- YOUR TASK -
Scan the data below and work out how many of its lines contain the word "complex". Give only that number.

- SUPPLIED RECORDS -
----

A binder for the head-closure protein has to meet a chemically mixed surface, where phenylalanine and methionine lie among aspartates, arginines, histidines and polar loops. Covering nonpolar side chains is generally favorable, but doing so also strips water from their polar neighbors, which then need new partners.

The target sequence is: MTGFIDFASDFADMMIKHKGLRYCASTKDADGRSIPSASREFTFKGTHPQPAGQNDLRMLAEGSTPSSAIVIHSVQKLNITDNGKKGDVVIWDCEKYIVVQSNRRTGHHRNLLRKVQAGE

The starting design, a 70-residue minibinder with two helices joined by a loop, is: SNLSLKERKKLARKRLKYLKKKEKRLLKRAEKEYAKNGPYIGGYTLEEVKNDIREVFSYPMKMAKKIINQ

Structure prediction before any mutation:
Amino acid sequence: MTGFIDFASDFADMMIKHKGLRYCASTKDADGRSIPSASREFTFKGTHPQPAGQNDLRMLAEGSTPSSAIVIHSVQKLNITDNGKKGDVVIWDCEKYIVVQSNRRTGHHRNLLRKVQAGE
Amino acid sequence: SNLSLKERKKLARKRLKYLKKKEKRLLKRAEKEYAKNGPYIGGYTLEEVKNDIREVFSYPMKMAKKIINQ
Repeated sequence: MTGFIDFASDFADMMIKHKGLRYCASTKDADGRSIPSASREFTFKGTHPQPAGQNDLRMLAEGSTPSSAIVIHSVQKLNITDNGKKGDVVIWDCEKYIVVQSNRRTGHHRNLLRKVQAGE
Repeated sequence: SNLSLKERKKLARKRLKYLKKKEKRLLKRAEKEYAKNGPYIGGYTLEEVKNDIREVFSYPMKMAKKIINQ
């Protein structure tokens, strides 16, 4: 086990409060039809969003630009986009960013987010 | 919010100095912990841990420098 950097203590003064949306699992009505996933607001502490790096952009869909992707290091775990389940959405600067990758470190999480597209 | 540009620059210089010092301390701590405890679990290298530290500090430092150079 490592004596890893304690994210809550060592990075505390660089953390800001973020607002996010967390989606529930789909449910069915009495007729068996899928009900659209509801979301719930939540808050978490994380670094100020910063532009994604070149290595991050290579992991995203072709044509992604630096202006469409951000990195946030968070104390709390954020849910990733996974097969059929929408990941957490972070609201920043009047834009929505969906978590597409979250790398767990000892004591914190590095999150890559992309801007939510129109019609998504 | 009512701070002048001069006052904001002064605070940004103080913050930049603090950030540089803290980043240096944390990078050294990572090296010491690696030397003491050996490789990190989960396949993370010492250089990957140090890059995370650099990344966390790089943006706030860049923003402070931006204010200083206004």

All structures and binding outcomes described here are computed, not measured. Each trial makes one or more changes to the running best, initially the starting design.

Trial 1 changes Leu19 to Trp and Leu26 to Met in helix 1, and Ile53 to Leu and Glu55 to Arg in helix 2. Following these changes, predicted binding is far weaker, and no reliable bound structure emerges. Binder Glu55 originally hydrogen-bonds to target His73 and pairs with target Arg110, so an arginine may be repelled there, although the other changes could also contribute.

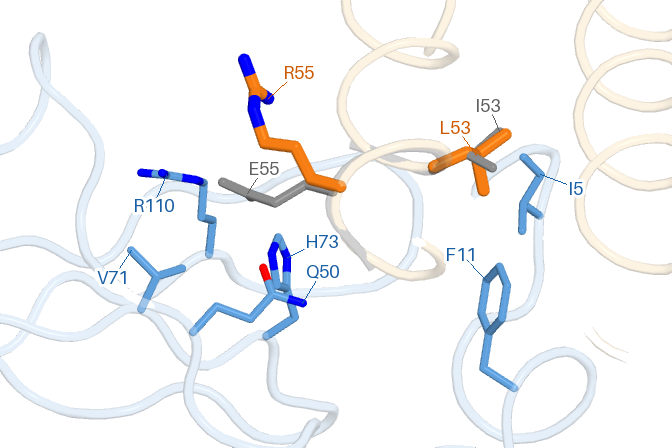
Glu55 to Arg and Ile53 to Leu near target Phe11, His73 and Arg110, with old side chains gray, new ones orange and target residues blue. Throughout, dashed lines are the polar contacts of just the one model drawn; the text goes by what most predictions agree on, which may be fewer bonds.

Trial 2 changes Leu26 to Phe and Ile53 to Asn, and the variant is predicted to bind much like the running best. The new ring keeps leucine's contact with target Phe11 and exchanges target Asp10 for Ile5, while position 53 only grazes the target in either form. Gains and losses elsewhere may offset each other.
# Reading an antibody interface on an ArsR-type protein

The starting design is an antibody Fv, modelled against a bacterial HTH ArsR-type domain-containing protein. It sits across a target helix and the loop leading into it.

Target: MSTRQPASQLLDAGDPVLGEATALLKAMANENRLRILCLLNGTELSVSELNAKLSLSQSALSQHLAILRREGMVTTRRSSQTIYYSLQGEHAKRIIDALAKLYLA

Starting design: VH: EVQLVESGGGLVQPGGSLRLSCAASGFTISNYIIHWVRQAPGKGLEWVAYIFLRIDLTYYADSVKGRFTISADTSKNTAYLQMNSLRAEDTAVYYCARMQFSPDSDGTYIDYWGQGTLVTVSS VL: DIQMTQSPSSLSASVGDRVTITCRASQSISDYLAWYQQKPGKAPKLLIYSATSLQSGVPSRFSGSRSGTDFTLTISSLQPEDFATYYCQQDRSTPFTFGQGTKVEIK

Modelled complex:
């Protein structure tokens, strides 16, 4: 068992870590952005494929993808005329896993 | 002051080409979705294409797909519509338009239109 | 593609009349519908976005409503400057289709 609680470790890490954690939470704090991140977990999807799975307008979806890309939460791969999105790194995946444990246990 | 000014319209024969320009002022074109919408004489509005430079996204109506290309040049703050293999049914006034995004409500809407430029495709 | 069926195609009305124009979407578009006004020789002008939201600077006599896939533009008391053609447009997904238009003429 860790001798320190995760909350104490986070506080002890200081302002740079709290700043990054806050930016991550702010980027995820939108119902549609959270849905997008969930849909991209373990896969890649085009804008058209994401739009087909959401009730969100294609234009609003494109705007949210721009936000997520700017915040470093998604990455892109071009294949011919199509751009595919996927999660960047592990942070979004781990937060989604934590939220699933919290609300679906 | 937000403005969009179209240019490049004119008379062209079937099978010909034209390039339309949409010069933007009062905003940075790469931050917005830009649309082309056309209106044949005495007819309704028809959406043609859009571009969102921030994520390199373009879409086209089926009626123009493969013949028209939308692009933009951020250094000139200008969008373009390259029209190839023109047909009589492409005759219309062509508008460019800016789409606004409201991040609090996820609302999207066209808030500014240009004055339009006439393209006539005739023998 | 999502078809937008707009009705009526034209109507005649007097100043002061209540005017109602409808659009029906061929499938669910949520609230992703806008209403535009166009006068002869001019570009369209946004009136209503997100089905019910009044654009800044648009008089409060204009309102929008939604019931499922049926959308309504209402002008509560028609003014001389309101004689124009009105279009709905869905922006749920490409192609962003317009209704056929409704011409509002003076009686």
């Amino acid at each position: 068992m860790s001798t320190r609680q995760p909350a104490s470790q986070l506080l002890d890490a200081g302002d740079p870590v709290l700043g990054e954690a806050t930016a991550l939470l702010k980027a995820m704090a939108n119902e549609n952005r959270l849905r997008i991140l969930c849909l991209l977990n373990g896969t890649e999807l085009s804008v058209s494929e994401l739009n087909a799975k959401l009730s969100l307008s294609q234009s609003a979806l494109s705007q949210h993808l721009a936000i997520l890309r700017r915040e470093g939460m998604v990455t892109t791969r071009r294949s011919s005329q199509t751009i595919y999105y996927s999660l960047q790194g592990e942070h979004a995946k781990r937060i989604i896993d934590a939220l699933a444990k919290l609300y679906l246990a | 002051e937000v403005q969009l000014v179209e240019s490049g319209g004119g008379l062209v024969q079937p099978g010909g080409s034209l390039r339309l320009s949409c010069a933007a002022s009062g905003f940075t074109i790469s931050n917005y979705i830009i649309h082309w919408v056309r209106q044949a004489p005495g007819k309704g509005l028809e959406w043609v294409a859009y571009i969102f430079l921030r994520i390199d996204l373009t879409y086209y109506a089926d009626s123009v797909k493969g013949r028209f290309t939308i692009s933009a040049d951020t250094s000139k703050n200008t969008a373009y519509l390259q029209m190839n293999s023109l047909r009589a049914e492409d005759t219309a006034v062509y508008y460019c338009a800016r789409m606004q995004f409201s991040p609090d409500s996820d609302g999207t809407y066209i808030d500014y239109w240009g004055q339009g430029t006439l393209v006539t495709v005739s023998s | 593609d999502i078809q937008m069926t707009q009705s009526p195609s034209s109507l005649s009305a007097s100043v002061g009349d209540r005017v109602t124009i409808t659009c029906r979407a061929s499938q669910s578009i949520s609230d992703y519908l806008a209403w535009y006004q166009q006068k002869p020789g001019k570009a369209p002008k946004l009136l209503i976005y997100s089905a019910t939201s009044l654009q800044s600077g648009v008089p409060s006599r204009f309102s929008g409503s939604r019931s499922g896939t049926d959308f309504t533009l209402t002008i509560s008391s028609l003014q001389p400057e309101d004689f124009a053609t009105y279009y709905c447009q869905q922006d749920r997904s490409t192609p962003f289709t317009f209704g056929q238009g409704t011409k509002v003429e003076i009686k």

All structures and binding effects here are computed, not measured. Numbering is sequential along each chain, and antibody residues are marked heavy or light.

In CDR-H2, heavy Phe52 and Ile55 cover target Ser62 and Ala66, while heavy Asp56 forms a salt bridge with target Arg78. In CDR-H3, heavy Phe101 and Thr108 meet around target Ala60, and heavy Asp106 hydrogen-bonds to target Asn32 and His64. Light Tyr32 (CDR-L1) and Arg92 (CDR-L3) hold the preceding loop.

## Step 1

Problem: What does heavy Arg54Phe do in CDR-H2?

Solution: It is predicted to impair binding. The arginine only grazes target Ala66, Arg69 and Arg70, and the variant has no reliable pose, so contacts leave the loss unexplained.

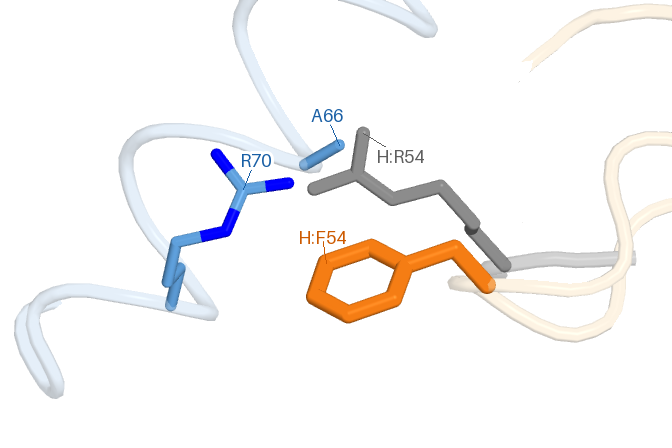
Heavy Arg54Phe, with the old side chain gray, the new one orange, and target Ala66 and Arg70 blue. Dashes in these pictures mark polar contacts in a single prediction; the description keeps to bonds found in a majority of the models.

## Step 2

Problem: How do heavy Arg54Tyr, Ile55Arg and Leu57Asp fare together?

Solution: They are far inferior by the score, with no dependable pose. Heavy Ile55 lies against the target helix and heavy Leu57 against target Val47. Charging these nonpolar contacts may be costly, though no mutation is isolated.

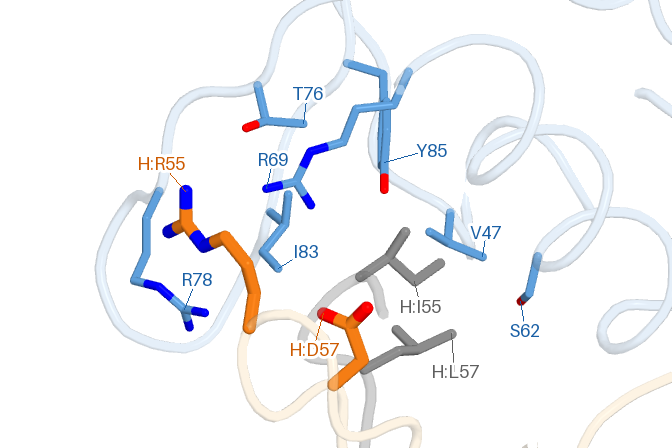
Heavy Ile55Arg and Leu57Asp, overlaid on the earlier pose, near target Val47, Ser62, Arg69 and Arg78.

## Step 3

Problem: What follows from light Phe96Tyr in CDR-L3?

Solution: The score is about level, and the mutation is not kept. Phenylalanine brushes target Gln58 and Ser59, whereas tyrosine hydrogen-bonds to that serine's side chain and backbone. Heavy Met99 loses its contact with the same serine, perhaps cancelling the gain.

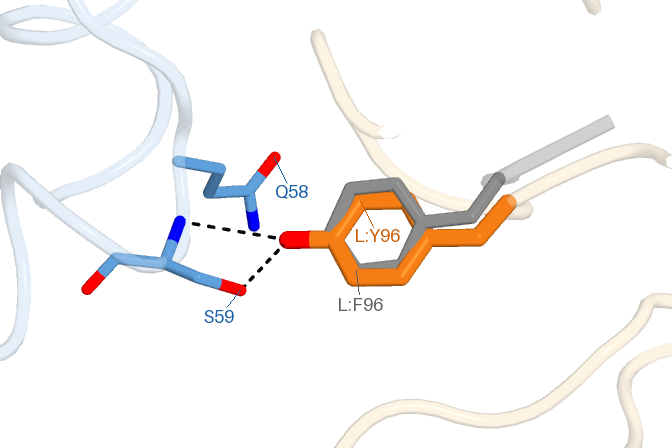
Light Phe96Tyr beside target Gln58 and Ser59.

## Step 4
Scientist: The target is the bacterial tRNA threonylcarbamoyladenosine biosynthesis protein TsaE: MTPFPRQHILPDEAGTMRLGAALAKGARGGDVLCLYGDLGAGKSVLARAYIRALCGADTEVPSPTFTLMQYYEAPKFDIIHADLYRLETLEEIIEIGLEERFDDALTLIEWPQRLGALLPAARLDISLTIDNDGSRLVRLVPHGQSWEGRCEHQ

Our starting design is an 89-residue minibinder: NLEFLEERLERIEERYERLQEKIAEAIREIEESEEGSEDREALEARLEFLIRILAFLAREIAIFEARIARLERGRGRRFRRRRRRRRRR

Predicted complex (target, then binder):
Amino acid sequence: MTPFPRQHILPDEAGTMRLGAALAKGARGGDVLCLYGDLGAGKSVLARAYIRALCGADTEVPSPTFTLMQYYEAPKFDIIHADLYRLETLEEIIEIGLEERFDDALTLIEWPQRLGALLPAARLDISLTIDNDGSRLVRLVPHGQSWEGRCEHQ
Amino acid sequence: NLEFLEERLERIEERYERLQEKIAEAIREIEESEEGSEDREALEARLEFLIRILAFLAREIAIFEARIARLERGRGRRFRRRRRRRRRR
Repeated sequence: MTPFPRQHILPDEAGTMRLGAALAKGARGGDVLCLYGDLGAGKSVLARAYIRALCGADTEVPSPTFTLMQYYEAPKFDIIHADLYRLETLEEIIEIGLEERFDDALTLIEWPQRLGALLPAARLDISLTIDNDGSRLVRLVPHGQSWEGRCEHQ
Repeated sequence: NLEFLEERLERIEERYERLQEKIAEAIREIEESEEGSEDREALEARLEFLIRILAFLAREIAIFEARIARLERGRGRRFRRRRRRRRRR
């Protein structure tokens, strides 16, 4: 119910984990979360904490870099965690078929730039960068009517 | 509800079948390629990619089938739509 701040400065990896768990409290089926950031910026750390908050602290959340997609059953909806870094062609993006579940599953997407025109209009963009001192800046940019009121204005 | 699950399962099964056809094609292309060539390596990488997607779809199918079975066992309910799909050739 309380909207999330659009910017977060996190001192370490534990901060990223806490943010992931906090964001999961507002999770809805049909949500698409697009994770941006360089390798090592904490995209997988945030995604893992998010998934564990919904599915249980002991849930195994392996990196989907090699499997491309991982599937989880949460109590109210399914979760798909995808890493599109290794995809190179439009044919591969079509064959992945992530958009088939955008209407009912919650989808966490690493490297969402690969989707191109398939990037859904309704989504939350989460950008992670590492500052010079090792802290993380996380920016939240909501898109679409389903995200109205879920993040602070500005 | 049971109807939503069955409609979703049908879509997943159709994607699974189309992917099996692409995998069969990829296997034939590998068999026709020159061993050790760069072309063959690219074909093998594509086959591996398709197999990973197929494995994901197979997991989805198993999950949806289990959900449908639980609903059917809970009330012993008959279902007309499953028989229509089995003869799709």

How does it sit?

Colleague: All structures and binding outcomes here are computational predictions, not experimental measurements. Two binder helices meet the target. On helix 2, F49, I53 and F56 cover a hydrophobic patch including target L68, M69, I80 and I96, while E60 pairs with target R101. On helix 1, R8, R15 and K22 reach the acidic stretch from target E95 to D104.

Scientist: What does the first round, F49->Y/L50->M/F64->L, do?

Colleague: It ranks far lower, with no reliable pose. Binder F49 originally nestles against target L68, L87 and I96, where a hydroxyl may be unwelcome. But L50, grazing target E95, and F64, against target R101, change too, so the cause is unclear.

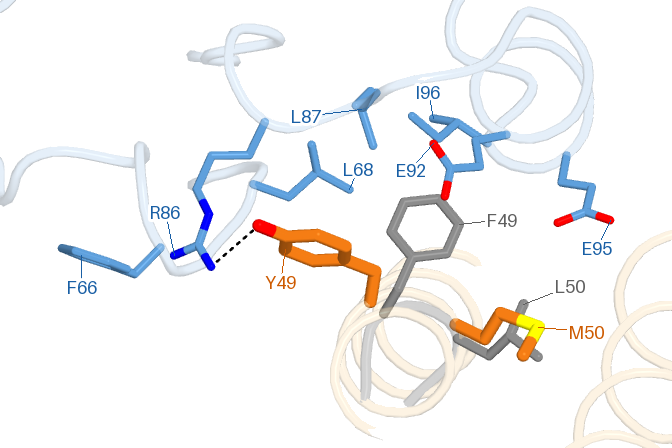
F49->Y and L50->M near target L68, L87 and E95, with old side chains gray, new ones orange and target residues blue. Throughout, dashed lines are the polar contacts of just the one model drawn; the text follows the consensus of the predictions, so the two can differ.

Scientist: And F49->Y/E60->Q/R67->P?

----

- EXERCISE ANSWER -
2